Data shown Start Marker

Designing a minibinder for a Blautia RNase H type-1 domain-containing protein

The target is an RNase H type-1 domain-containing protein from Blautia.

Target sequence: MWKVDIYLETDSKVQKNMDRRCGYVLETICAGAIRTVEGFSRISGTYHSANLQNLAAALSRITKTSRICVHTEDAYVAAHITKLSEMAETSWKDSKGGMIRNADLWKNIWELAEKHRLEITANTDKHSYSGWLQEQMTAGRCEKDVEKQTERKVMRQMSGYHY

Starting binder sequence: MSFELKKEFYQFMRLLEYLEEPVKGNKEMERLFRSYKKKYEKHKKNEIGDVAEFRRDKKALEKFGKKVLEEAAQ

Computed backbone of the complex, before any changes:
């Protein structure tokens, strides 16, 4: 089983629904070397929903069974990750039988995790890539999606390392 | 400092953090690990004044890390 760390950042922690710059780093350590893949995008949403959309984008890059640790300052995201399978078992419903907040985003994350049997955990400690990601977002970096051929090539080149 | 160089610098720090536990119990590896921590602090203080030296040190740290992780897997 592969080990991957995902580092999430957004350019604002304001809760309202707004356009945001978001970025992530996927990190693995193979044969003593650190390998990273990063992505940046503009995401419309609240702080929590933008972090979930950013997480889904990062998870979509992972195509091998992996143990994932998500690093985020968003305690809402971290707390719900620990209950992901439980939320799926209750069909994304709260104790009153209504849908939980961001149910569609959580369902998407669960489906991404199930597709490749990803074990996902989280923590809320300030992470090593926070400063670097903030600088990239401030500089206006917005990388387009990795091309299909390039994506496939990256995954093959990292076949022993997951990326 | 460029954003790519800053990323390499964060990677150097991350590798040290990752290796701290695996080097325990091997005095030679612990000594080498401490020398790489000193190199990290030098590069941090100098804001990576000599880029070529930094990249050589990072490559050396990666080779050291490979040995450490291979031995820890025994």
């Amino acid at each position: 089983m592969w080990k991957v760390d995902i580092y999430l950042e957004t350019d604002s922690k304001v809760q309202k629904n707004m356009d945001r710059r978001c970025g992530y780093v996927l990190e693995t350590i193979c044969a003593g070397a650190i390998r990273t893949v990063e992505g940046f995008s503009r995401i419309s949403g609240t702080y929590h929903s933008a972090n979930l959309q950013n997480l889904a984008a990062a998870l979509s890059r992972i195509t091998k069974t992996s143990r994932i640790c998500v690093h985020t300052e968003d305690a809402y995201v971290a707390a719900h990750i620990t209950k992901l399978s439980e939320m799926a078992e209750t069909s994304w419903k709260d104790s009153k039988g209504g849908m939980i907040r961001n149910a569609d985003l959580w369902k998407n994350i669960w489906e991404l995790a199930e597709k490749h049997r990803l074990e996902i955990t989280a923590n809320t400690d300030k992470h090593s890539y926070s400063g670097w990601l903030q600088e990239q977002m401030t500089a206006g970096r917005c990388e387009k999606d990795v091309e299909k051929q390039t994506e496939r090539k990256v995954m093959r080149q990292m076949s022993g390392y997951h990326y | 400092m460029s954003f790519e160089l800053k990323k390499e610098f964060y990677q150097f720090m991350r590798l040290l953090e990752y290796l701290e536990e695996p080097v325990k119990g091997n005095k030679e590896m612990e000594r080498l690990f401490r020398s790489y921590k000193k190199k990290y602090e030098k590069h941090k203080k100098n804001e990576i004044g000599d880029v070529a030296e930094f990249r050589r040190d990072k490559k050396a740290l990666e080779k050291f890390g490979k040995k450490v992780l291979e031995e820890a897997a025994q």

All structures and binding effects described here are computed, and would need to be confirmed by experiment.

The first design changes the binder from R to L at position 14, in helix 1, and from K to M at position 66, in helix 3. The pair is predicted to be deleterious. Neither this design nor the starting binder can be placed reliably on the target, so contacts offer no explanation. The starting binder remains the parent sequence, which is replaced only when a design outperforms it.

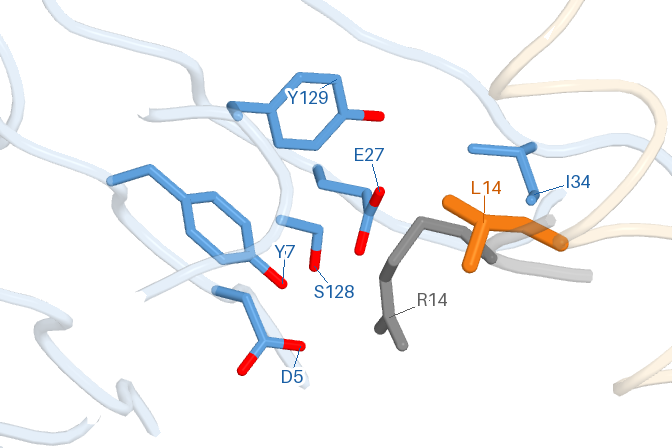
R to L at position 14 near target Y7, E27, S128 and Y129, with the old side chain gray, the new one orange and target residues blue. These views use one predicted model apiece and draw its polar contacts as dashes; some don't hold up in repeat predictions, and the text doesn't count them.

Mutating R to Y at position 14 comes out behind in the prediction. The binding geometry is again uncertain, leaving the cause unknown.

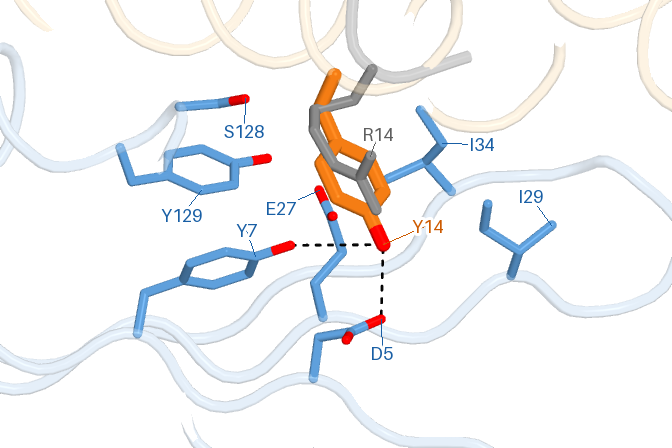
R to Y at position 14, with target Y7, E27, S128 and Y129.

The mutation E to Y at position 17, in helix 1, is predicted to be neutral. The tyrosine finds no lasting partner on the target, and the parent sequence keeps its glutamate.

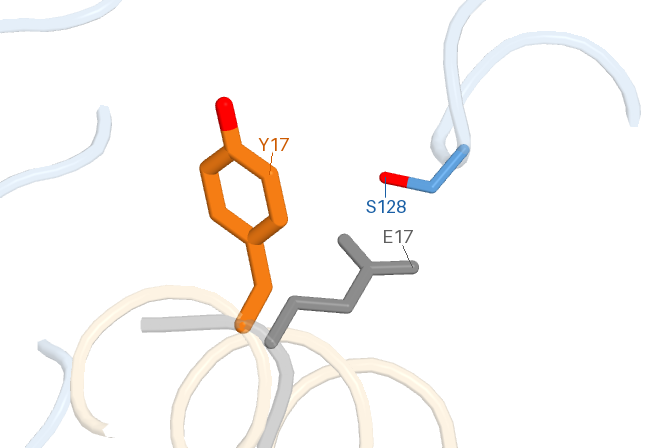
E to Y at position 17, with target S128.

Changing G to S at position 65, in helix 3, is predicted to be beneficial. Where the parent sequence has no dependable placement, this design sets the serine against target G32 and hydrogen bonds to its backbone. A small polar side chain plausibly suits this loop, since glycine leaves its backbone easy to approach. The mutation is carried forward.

Data shown End Marker

## Aim of the task
Repeat the records exactly, without the pictures.

## Task output
Designing a minibinder for a Blautia RNase H type-1 domain-containing protein

The target is an RNase H type-1 domain-containing protein from Blautia.

Target sequence: MWKVDIYLETDSKVQKNMDRRCGYVLETICAGAIRTVEGFSRISGTYHSANLQNLAAALSRITKTSRICVHTEDAYVAAHITKLSEMAETSWKDSKGGMIRNADLWKNIWELAEKHRLEITANTDKHSYSGWLQEQMTAGRCEKDVEKQTERKVMRQMSGYHY

Starting binder sequence: MSFELKKEFYQFMRLLEYLEEPVKGNKEMERLFRSYKKKYEKHKKNEIGDVAEFRRDKKALEKFGKKVLEEAAQ

Computed backbone of the complex, before any changes:
């Protein structure tokens, strides 16, 4: 089983629904070397929903069974990750039988995790890539999606390392 | 400092953090690990004044890390 760390950042922690710059780093350590893949995008949403959309984008890059640790300052995201399978078992419903907040985003994350049997955990400690990601977002970096051929090539080149 | 160089610098720090536990119990590896921590602090203080030296040190740290992780897997 592969080990991957995902580092999430957004350019604002304001809760309202707004356009945001978001970025992530996927990190693995193979044969003593650190390998990273990063992505940046503009995401419309609240702080929590933008972090979930950013997480889904990062998870979509992972195509091998992996143990994932998500690093985020968003305690809402971290707390719900620990209950992901439980939320799926209750069909994304709260104790009153209504849908939980961001149910569609959580369902998407669960489906991404199930597709490749990803074990996902989280923590809320300030992470090593926070400063670097903030600088990239401030500089206006917005990388387009990795091309299909390039994506496939990256995954093959990292076949022993997951990326 | 460029954003790519800053990323390499964060990677150097991350590798040290990752290796701290695996080097325990091997005095030679612990000594080498401490020398790489000193190199990290030098590069941090100098804001990576000599880029070529930094990249050589990072490559050396990666080779050291490979040995450490291979031995820890025994």
């Amino acid at each position: 089983m592969w080990k991957v760390d995902i580092y999430l950042e957004t350019d604002s922690k304001v809760q309202k629904n707004m356009d945001r710059r978001c970025g992530y780093v996927l990190e693995t350590i193979c044969a003593g070397a650190i390998r990273t893949v990063e992505g940046f995008s503009r995401i419309s949403g609240t702080y929590h929903s933008a972090n979930l959309q950013n997480l889904a984008a990062a998870l979509s890059r992972i195509t091998k069974t992996s143990r994932i640790c998500v690093h985020t300052e968003d305690a809402y995201v971290a707390a719900h990750i620990t209950k992901l399978s439980e939320m799926a078992e209750t069909s994304w419903k709260d104790s009153k039988g209504g849908m939980i907040r961001n149910a569609d985003l959580w369902k998407n994350i669960w489906e991404l995790a199930e597709k490749h049997r990803l074990e996902i955990t989280a923590n809320t400690d300030k992470h090593s890539y926070s400063g670097w990601l903030q600088e990239q977002m401030t500089a206006g970096r917005c990388e387009k999606d990795v091309e299909k051929q390039t994506e496939r090539k990256v995954m093959r080149q990292m076949s022993g390392y997951h990326y | 400092m460029s954003f790519e160089l800053k990323k390499e610098f964060y990677q150097f720090m991350r590798l040290l953090e990752y290796l701290e536990e695996p080097v325990k119990g091997n005095k030679e590896m612990e000594r080498l690990f401490r020398s790489y921590k000193k190199k990290y602090e030098k590069h941090k203080k100098n804001e990576i004044g000599d880029v070529a030296e930094f990249r050589r040190d990072k490559k050396a740290l990666e080779k050291f890390g490979k040995k450490v992780l291979e031995e820890a897997a025994q």

All structures and binding effects described here are computed, and would need to be confirmed by experiment.

The first design changes the binder from R to L at position 14, in helix 1, and from K to M at position 66, in helix 3. The pair is predicted to be deleterious. Neither this design nor the starting binder can be placed reliably on the target, so contacts offer no explanation. The starting binder remains the parent sequence, which is replaced only when a design outperforms it.

R to L at position 14 near target Y7, E27, S128 and Y129, with the old side chain gray, the new one orange and target residues blue. These views use one predicted model apiece and draw its polar contacts as dashes; some don't hold up in repeat predictions, and the text doesn't count them.

Mutating R to Y at position 14 comes out behind in the prediction. The binding geometry is again uncertain, leaving the cause unknown.

R to Y at position 14, with target Y7, E27, S128 and Y129.

The mutation E to Y at position 17, in helix 1, is predicted to be neutral. The tyrosine finds no lasting partner on the target, and the parent sequence keeps its glutamate.

E to Y at position 17, with target S128.

Changing G to S at position 65, in helix 3, is predicted to be beneficial. Where the parent sequence has no dependable placement, this design sets the serine against target G32 and hydrogen bonds to its backbone. A small polar side chain plausibly suits this loop, since glycine leaves its backbone easy to approach. The mutation is carried forward.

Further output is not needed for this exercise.